Tuesday, April 10, 2007
Saturday, April 07, 2007
*I changed the profile pic again. Joe wasn't happy with that one. He says it makes him look bald. The new one shows he is in fact, not bald. Men. Sheesh.*
Friday, April 06, 2007
Thursday, April 05, 2007
This a plaque order I received. I tried to match the colors to her bedding, which is cream and sage with small silver dragonflies and red ladybugs. The chain is made up of flowers. I call it a daisy chain. Cute.

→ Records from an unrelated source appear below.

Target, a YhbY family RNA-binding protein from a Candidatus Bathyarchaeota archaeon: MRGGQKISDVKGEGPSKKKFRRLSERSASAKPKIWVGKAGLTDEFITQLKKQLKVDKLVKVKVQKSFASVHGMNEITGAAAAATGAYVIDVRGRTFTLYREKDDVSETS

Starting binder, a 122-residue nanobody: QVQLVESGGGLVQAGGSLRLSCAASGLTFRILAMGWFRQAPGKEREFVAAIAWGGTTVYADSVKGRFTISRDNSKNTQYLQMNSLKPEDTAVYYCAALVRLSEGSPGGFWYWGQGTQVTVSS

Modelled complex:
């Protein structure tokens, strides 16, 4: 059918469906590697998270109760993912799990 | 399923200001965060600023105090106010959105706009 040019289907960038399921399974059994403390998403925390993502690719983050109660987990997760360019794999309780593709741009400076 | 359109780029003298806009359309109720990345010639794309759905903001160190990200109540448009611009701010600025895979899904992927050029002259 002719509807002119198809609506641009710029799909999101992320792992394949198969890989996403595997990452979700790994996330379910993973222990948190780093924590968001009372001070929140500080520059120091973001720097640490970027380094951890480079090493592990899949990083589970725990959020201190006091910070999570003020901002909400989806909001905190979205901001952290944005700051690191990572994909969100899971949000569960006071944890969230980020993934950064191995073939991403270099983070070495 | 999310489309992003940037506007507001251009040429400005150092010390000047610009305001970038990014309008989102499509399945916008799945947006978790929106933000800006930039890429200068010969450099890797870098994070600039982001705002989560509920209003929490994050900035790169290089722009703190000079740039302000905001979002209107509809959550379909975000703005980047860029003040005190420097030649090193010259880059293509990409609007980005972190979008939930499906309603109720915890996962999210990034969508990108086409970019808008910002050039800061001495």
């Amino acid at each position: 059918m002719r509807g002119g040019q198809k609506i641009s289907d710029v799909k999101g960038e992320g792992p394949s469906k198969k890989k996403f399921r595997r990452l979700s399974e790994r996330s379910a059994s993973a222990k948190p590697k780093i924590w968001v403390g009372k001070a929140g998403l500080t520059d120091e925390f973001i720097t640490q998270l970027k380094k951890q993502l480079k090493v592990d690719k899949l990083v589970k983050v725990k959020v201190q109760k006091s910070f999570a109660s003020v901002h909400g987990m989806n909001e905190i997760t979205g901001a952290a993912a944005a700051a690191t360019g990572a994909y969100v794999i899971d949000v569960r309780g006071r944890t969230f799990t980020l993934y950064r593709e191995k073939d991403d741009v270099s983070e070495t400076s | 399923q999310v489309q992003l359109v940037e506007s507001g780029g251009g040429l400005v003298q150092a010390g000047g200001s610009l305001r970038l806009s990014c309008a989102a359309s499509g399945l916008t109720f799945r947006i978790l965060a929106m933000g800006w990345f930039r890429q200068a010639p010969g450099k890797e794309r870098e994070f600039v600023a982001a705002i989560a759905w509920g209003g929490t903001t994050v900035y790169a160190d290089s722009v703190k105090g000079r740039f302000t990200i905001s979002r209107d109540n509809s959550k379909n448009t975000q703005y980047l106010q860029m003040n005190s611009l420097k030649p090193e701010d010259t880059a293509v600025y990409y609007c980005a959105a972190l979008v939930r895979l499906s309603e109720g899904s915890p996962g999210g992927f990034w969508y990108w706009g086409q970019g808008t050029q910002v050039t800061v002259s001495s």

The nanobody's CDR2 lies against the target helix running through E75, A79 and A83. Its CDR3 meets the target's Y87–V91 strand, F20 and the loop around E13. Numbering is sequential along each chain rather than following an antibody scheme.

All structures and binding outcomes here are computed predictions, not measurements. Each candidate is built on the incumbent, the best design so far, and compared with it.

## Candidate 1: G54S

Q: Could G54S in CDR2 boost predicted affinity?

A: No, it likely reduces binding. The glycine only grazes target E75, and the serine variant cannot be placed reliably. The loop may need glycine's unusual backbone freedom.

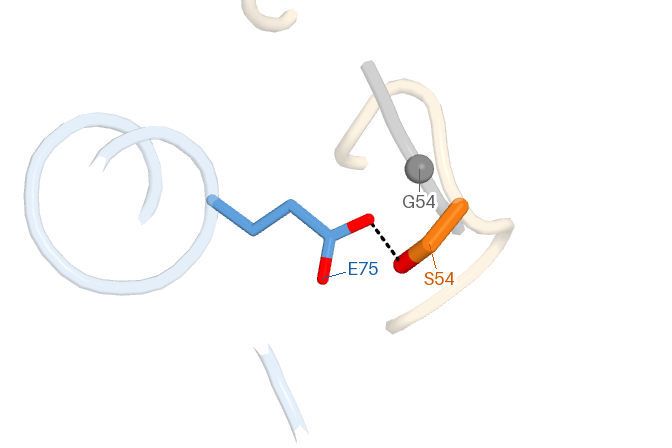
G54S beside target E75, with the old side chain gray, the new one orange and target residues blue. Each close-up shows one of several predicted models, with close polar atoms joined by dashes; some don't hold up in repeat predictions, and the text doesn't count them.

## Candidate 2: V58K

I do. Three quarts to be exact. That's a lotta cranberry juice. Did I mention I'm not that fond of cranberry juice? Well, I'm not. But I have to drink it. My bladder and kidney infections are not getting better, despite the antibiotics the doc gave me. Did you know bladder infections and kidney infections are two totally separate things? I didn't. Until now. I also did not realize they were so painful. They are. Very painful. So I down cranberry juice like it is going out of style. Ugh. The good news is that I am home on the couch now, with the next ten glorious days off. Ten days! I cannot tell you how happy I am about that. I guess I just did. :) Oh, and my surgery has been scheduled. On May 11 th I am having all of my girl parts removed. Good riddance. They never did me any good anyhow. And yet I am still a little sad. And scared. But mostly happy. It will be done with. I won't have to worry about it ever again. Good.
Wednesday, April 04, 2007
*I updated Wishing Star with a couple of bracelets. More to come!*
Tuesday, April 03, 2007
Then my phone rang again and it was my gynecologist calling to schedule my hysterectomy! No date set yet. But soon. A very busy, exciting, exhausting day. Going to bed now. G'night.
Sunday, April 01, 2007
I have made this small plaque with our Log in Date on it to hang on the door to Sophie's room. I think it turned out cute. I added a whimsical beaded handle for hanging. These would make a great gift for someone just finishing thier paperchase, or who is in the midddle of the never ending wait. I am going to keep mine up until we bring Sophie home, then I'll probably move it to the fridge(They can be magnets too). I am selling these over at my other blog, Wishing Star Designs. I have added a few other things too. More to come!
I have added a paypal button on the site so you can pay directly with a credit card. You will need to sign up for a Paypal account, but it is free, safe, and secure.
Updated the quilt blog again. Fifty-eight squares and counting. Woo hoo!